Наверное, давно стоит перестать писать, что я не сентиментальна и не плачу в кино или театре. Плачу. Но не от "боже, как трогательно", а от чувства единения с художником, того мгновенного пронзающего озарения, понимания его идеи.
"Анна Каренина" в театре Вахтангова, невербальный - хореографический - спектакль, получился крайне неоднозначным. Треть зала ушли после первого акта, оставшиеся устроили овацию. Но те, кто продрались сквозь чудовищную (местами) музыку, затянутые сцены и общую сумятицу происходящего, были вознаграждены невероятным по силе финалом.
Я всегда воспринимала историю Карениной как историю личную, историю запутавшихся несчастных людей, которые не умеют отпускать, принимать и ценить.

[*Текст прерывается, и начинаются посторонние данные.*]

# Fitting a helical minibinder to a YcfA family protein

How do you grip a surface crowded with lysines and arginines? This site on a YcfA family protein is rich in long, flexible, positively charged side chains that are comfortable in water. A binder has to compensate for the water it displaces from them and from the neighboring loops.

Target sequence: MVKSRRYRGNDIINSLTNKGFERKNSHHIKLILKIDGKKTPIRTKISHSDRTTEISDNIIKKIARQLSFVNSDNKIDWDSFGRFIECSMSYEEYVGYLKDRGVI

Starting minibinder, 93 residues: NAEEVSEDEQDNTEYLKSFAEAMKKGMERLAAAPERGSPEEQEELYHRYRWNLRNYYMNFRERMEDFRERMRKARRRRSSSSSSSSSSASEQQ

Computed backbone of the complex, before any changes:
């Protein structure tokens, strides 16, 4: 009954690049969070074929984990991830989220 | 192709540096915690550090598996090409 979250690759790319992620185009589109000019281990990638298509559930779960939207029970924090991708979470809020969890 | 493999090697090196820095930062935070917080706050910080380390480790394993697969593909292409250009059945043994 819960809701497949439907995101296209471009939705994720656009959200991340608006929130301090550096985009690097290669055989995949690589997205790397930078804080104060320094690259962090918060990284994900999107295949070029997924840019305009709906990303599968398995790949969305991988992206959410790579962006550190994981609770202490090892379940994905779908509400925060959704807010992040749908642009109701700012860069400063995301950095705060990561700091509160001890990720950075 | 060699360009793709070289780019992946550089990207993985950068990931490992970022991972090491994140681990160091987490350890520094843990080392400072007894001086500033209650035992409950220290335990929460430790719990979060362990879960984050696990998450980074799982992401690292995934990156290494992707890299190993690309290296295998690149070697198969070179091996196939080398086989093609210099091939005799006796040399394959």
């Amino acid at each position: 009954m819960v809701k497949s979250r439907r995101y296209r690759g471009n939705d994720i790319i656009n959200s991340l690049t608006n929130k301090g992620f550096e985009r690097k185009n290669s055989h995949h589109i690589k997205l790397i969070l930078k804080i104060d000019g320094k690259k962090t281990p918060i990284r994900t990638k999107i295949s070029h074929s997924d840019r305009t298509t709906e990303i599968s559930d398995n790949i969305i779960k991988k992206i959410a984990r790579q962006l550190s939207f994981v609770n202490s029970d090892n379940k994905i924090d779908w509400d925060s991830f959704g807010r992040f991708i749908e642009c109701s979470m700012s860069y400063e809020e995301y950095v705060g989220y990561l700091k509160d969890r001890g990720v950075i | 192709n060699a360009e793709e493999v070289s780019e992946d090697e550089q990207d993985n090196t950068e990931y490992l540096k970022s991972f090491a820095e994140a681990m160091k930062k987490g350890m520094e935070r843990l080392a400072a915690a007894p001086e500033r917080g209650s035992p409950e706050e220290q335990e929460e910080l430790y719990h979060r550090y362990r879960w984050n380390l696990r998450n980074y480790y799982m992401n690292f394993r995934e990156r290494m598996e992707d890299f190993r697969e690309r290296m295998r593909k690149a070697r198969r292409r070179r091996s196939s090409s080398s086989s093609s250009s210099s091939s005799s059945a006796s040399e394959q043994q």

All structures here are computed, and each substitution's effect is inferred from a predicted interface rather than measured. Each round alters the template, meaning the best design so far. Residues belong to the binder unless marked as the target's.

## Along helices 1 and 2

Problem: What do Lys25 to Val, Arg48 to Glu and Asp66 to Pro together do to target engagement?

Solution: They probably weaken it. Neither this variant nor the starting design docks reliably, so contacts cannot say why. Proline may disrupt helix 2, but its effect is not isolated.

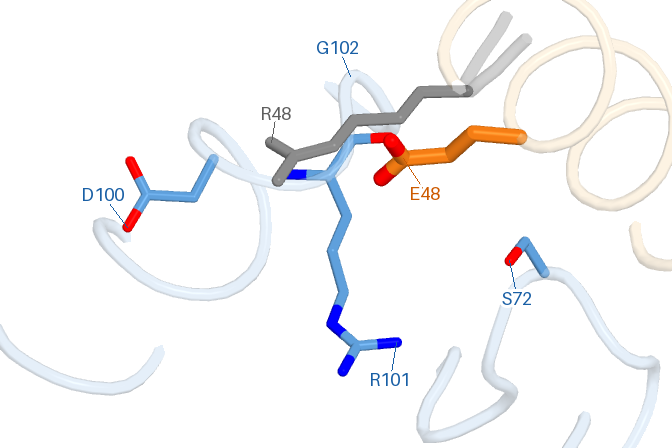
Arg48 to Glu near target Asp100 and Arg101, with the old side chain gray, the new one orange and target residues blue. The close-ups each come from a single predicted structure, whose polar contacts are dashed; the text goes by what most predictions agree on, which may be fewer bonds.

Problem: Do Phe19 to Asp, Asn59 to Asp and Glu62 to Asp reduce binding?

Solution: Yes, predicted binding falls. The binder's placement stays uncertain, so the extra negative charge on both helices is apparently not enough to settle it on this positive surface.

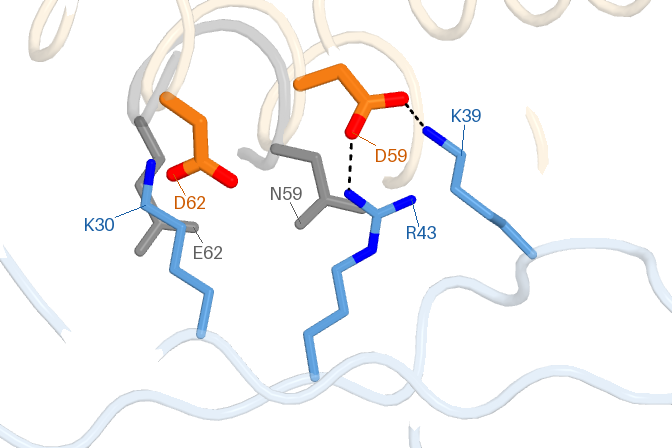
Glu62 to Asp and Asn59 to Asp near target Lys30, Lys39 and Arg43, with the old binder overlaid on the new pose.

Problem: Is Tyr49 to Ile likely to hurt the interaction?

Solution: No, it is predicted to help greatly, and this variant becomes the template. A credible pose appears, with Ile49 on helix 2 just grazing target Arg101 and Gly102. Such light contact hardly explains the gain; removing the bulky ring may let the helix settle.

Анна, тоскующая по сыну и оттого не любящая младшую дочь, терзающая Вронского мелочной ревностью, доводящая себя до безумия пустыми подозрениями; Алексей, молодой, пылкий, искренне пытавшийся быть хорошим, но сломавшийся о броню неверия этой женщины; Каренин, "человек в футляре", живущий правилами и принимающий решения по циркуляру...
Здесь же получилась история публичная, история чудовищной бесчеловечной травли. Любое нарушение правил этого пошлого, развращенного, маслянисто-бархатного общества карается плевками в спину и презрением в лицо.
Бархат, мягкий струящийся бархат... Никогда бы не подумала, что черные бальные платья, изящные и роскошные, могут смотреться так пошло и подло, омерзительно и гадко. БоХатые наряды выглядят умышленно избыточными в сравнении с чистыми линиями силуэта Анны.
Но самый неожиданный атрибут - стулья. Простые грубые стулья, они играют здесь роль камертона, выразителя идей. В одной из первых сцен мы видим Каренина, погруженного в свои мысли, а за его спиной - покорная Анна, раболепно переставляющая в его угоду стулья. Анна, которая минуту назад летала в объятиях Вронского, сейчас бессмысленно переставляет нелепые стулья, встраиваясь колесиком в канцелярскую машину. Вот угрюмый Левин, который вязко, тяжело шагает по сцене, волоча за собой пресловутый стул как символ всего рутинного, наносного, излишнего, словно пудовая гиря каторжника. Второй рукой он тащит за собой невесомую хрупкую Китти, чья участь - стать привязанной к этому приземленному быту.
В сцене объяснения хмурый Каренин сидит в дубовом кресле, в раздражении с грохотом стуча по полу. Пришедшую Анну он бросает в то же кресло, и она опадает обессилевшей куклой, без возможности противостоять грузу обязательств. Когда кресло опрокидывается, Каренин замирает в сидячей позе - даже будучи опрокинутым, разбитым, лишенным прежних ориентиров, он сохраняет свой привычный "футляр".
И в сцене бала пары вальсируют (!) со стульями в руках. Вот уж яркий символ громоздкости, нелепости светских условностей и норм! Все напыщенное, надутое, избыточное - в этих чертовых стульях, которые лишь мешаются и мешают!
И в самом конце, когда Анна, оставшись одна, лишившись любимого, которого только что поглотило жадное собственническое великосветское общество, идет под звуки хорала по световому лучу, в нее из темноты летят все же стулья, сбивают с ног. Пошлые грубые обыденные стулья, вместо бичевания и побивания камнями.
А затем из темноты приходят люди, рассаживаются, и слаженный топот их ног складывается в стук колес, все громче и громче, оглушая и затмевая ангельское пение. Общество само затоптало Анну, обескровило, смешало с грязью. Изничтожило винтик, возомнивший себя способным на счастье.
_
Я не знаю, рекомендовать или нет этот спектакль. Для его понимания нужно хорошо знать первоисточник (иначе вообще непонятны аллюзии) и стоически переносить какофонию безумной музыки Шнитке. Спектакль более пластический, чем хореографический, а исполнители - не чисто балетные, а входят в общий состав актерской труппы театра. Но эмоциональная выразительность и наполненность, идеи и сценические приемы способны стиснуть сердце и заворожить.